• WHAT IS EXPECTED:
Set the records down again exactly, apart from any pictures in them.

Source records
════════════════

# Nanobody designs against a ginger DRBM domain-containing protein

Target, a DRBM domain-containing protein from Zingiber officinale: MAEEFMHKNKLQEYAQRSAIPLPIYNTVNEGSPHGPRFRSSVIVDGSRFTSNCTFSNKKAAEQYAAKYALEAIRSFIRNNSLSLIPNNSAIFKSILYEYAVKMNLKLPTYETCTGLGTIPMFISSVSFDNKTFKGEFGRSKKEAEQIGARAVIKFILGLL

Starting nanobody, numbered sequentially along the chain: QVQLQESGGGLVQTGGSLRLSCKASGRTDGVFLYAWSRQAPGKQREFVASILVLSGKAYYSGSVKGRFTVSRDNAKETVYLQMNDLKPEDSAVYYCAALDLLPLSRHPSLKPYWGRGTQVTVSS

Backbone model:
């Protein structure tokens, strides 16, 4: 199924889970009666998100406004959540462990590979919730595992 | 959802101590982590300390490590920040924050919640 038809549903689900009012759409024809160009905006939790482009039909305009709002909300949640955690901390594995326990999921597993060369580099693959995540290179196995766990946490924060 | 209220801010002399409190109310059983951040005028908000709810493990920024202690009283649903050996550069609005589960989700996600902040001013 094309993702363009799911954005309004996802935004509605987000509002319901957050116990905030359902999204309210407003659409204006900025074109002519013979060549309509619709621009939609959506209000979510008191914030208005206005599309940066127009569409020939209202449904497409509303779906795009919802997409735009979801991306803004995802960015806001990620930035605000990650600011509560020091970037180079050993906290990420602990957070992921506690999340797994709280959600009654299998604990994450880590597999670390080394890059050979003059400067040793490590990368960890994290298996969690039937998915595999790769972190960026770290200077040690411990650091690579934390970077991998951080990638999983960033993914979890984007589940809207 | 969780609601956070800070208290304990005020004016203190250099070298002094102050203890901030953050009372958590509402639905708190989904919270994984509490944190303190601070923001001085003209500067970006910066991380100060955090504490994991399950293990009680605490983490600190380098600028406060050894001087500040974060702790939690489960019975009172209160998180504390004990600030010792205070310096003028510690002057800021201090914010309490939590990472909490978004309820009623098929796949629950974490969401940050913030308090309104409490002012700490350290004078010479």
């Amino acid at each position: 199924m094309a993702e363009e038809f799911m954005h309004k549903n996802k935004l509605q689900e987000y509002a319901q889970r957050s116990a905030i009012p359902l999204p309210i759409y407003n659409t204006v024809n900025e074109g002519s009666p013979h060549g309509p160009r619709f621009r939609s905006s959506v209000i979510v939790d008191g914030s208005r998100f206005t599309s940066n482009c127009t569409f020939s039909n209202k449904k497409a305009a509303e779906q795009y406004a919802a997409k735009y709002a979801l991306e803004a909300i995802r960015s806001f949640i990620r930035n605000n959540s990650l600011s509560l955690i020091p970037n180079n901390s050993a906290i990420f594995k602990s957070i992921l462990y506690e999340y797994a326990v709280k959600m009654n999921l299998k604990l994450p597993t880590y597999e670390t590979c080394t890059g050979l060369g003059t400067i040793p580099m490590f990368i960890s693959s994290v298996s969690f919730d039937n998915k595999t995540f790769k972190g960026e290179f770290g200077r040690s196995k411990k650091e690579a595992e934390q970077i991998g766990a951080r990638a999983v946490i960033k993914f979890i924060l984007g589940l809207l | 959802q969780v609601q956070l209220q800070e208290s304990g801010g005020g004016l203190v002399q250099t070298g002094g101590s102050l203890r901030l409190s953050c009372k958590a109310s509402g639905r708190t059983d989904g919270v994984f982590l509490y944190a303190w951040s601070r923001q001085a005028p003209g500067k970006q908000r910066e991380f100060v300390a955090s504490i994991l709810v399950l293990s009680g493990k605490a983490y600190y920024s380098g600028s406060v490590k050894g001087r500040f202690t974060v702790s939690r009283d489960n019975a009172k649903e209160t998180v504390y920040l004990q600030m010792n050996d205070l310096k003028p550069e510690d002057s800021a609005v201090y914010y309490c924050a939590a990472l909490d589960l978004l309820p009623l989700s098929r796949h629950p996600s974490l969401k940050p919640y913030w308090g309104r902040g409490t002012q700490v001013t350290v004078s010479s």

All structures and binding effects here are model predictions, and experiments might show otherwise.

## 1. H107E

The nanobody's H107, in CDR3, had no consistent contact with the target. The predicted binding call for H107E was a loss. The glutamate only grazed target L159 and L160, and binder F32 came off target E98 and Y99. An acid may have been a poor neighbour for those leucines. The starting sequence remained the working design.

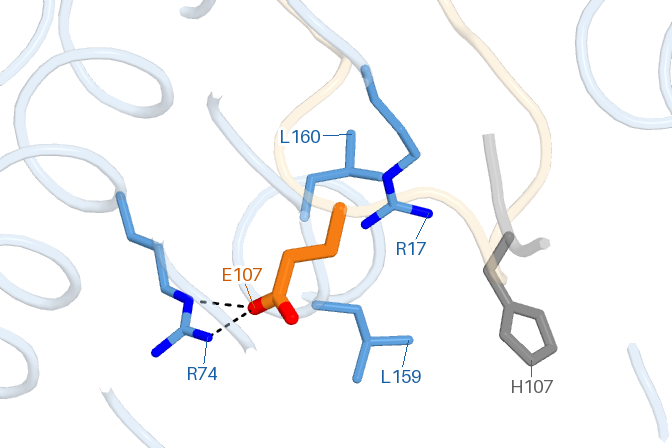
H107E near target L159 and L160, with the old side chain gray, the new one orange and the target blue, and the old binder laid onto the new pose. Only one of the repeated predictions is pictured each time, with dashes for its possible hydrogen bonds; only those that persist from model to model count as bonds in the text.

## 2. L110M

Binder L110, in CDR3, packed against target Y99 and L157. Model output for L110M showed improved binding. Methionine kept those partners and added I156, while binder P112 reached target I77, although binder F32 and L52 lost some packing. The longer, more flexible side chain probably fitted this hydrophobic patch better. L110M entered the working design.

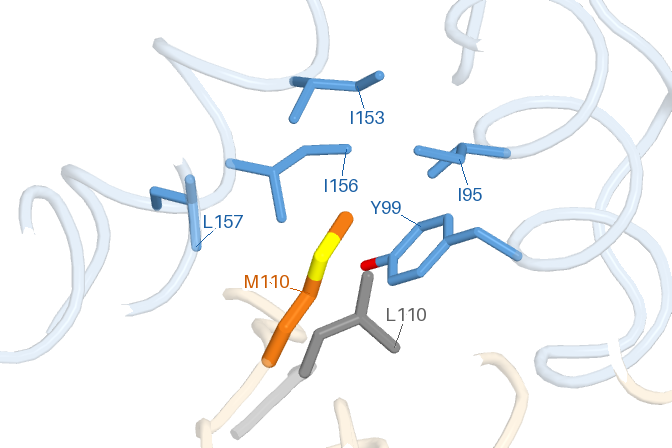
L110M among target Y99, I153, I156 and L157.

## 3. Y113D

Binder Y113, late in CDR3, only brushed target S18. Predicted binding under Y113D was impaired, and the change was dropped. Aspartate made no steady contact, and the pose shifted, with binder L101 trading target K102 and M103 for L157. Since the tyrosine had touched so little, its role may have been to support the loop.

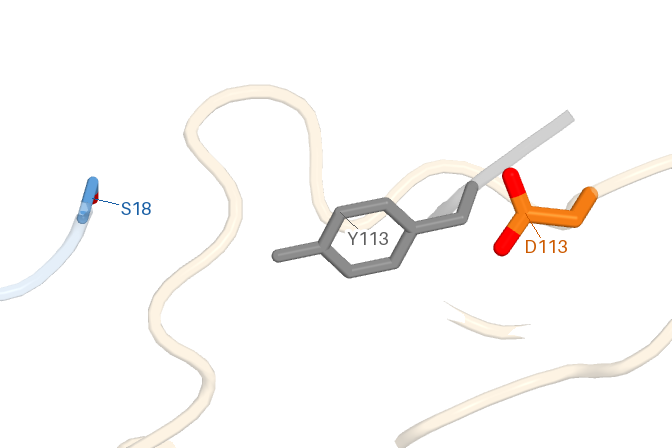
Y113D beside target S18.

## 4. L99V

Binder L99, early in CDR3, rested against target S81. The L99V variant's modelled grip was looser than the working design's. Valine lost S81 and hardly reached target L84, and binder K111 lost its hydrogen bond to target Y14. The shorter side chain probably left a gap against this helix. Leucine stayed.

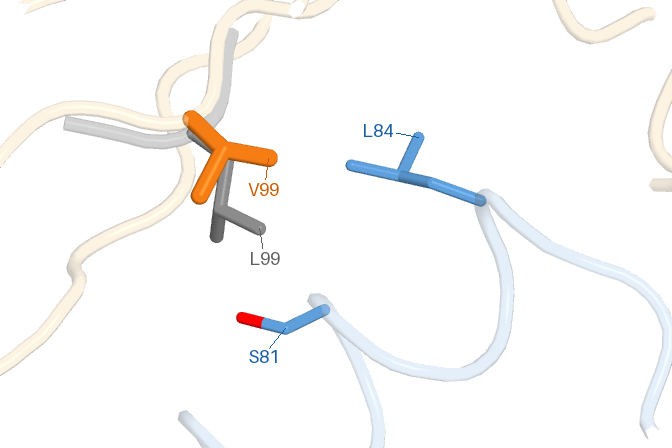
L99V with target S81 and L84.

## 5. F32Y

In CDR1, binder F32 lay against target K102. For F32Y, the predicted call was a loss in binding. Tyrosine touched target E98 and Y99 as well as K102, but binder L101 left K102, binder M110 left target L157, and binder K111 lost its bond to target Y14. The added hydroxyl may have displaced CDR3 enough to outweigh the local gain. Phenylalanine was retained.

════════════════

• FINISHED TASK:
# Nanobody designs against a ginger DRBM domain-containing protein

Target, a DRBM domain-containing protein from Zingiber officinale: MAEEFMHKNKLQEYAQRSAIPLPIYNTVNEGSPHGPRFRSSVIVDGSRFTSNCTFSNKKAAEQYAAKYALEAIRSFIRNNSLSLIPNNSAIFKSILYEYAVKMNLKLPTYETCTGLGTIPMFISSVSFDNKTFKGEFGRSKKEAEQIGARAVIKFILGLL

Starting nanobody, numbered sequentially along the chain: QVQLQESGGGLVQTGGSLRLSCKASGRTDGVFLYAWSRQAPGKQREFVASILVLSGKAYYSGSVKGRFTVSRDNAKETVYLQMNDLKPEDSAVYYCAALDLLPLSRHPSLKPYWGRGTQVTVSS

Backbone model:
């Protein structure tokens, strides 16, 4: 199924889970009666998100406004959540462990590979919730595992 | 959802101590982590300390490590920040924050919640 038809549903689900009012759409024809160009905006939790482009039909305009709002909300949640955690901390594995326990999921597993060369580099693959995540290179196995766990946490924060 | 209220801010002399409190109310059983951040005028908000709810493990920024202690009283649903050996550069609005589960989700996600902040001013 094309993702363009799911954005309004996802935004509605987000509002319901957050116990905030359902999204309210407003659409204006900025074109002519013979060549309509619709621009939609959506209000979510008191914030208005206005599309940066127009569409020939209202449904497409509303779906795009919802997409735009979801991306803004995802960015806001990620930035605000990650600011509560020091970037180079050993906290990420602990957070992921506690999340797994709280959600009654299998604990994450880590597999670390080394890059050979003059400067040793490590990368960890994290298996969690039937998915595999790769972190960026770290200077040690411990650091690579934390970077991998951080990638999983960033993914979890984007589940809207 | 969780609601956070800070208290304990005020004016203190250099070298002094102050203890901030953050009372958590509402639905708190989904919270994984509490944190303190601070923001001085003209500067970006910066991380100060955090504490994991399950293990009680605490983490600190380098600028406060050894001087500040974060702790939690489960019975009172209160998180504390004990600030010792205070310096003028510690002057800021201090914010309490939590990472909490978004309820009623098929796949629950974490969401940050913030308090309104409490002012700490350290004078010479």
């Amino acid at each position: 199924m094309a993702e363009e038809f799911m954005h309004k549903n996802k935004l509605q689900e987000y509002a319901q889970r957050s116990a905030i009012p359902l999204p309210i759409y407003n659409t204006v024809n900025e074109g002519s009666p013979h060549g309509p160009r619709f621009r939609s905006s959506v209000i979510v939790d008191g914030s208005r998100f206005t599309s940066n482009c127009t569409f020939s039909n209202k449904k497409a305009a509303e779906q795009y406004a919802a997409k735009y709002a979801l991306e803004a909300i995802r960015s806001f949640i990620r930035n605000n959540s990650l600011s509560l955690i020091p970037n180079n901390s050993a906290i990420f594995k602990s957070i992921l462990y506690e999340y797994a326990v709280k959600m009654n999921l299998k604990l994450p597993t880590y597999e670390t590979c080394t890059g050979l060369g003059t400067i040793p580099m490590f990368i960890s693959s994290v298996s969690f919730d039937n998915k595999t995540f790769k972190g960026e290179f770290g200077r040690s196995k411990k650091e690579a595992e934390q970077i991998g766990a951080r990638a999983v946490i960033k993914f979890i924060l984007g589940l809207l | 959802q969780v609601q956070l209220q800070e208290s304990g801010g005020g004016l203190v002399q250099t070298g002094g101590s102050l203890r901030l409190s953050c009372k958590a109310s509402g639905r708190t059983d989904g919270v994984f982590l509490y944190a303190w951040s601070r923001q001085a005028p003209g500067k970006q908000r910066e991380f100060v300390a955090s504490i994991l709810v399950l293990s009680g493990k605490a983490y600190y920024s380098g600028s406060v490590k050894g001087r500040f202690t974060v702790s939690r009283d489960n019975a009172k649903e209160t998180v504390y920040l004990q600030m010792n050996d205070l310096k003028p550069e510690d002057s800021a609005v201090y914010y309490c924050a939590a990472l909490d589960l978004l309820p009623l989700s098929r796949h629950p996600s974490l969401k940050p919640y913030w308090g309104r902040g409490t002012q700490v001013t350290v004078s010479s």

All structures and binding effects here are model predictions, and experiments might show otherwise.

## 1. H107E

The nanobody's H107, in CDR3, had no consistent contact with the target. The predicted binding call for H107E was a loss. The glutamate only grazed target L159 and L160, and binder F32 came off target E98 and Y99. An acid may have been a poor neighbour for those leucines. The starting sequence remained the working design.

H107E near target L159 and L160, with the old side chain gray, the new one orange and the target blue, and the old binder laid onto the new pose. Only one of the repeated predictions is pictured each time, with dashes for its possible hydrogen bonds; only those that persist from model to model count as bonds in the text.

## 2. L110M

Binder L110, in CDR3, packed against target Y99 and L157. Model output for L110M showed improved binding. Methionine kept those partners and added I156, while binder P112 reached target I77, although binder F32 and L52 lost some packing. The longer, more flexible side chain probably fitted this hydrophobic patch better. L110M entered the working design.

L110M among target Y99, I153, I156 and L157.

## 3. Y113D

Binder Y113, late in CDR3, only brushed target S18. Predicted binding under Y113D was impaired, and the change was dropped. Aspartate made no steady contact, and the pose shifted, with binder L101 trading target K102 and M103 for L157. Since the tyrosine had touched so little, its role may have been to support the loop.

Y113D beside target S18.

## 4. L99V

Binder L99, early in CDR3, rested against target S81. The L99V variant's modelled grip was looser than the working design's. Valine lost S81 and hardly reached target L84, and binder K111 lost its hydrogen bond to target Y14. The shorter side chain probably left a gap against this helix. Leucine stayed.

L99V with target S81 and L84.

## 5. F32Y

In CDR1, binder F32 lay against target K102. For F32Y, the predicted call was a loss in binding. Tyrosine touched target E98 and Y99 as well as K102, but binder L101 left K102, binder M110 left target L157, and binder K111 lost its bond to target Y14. The added hydroxyl may have displaced CDR3 enough to outweigh the local gain. Phenylalanine was retained.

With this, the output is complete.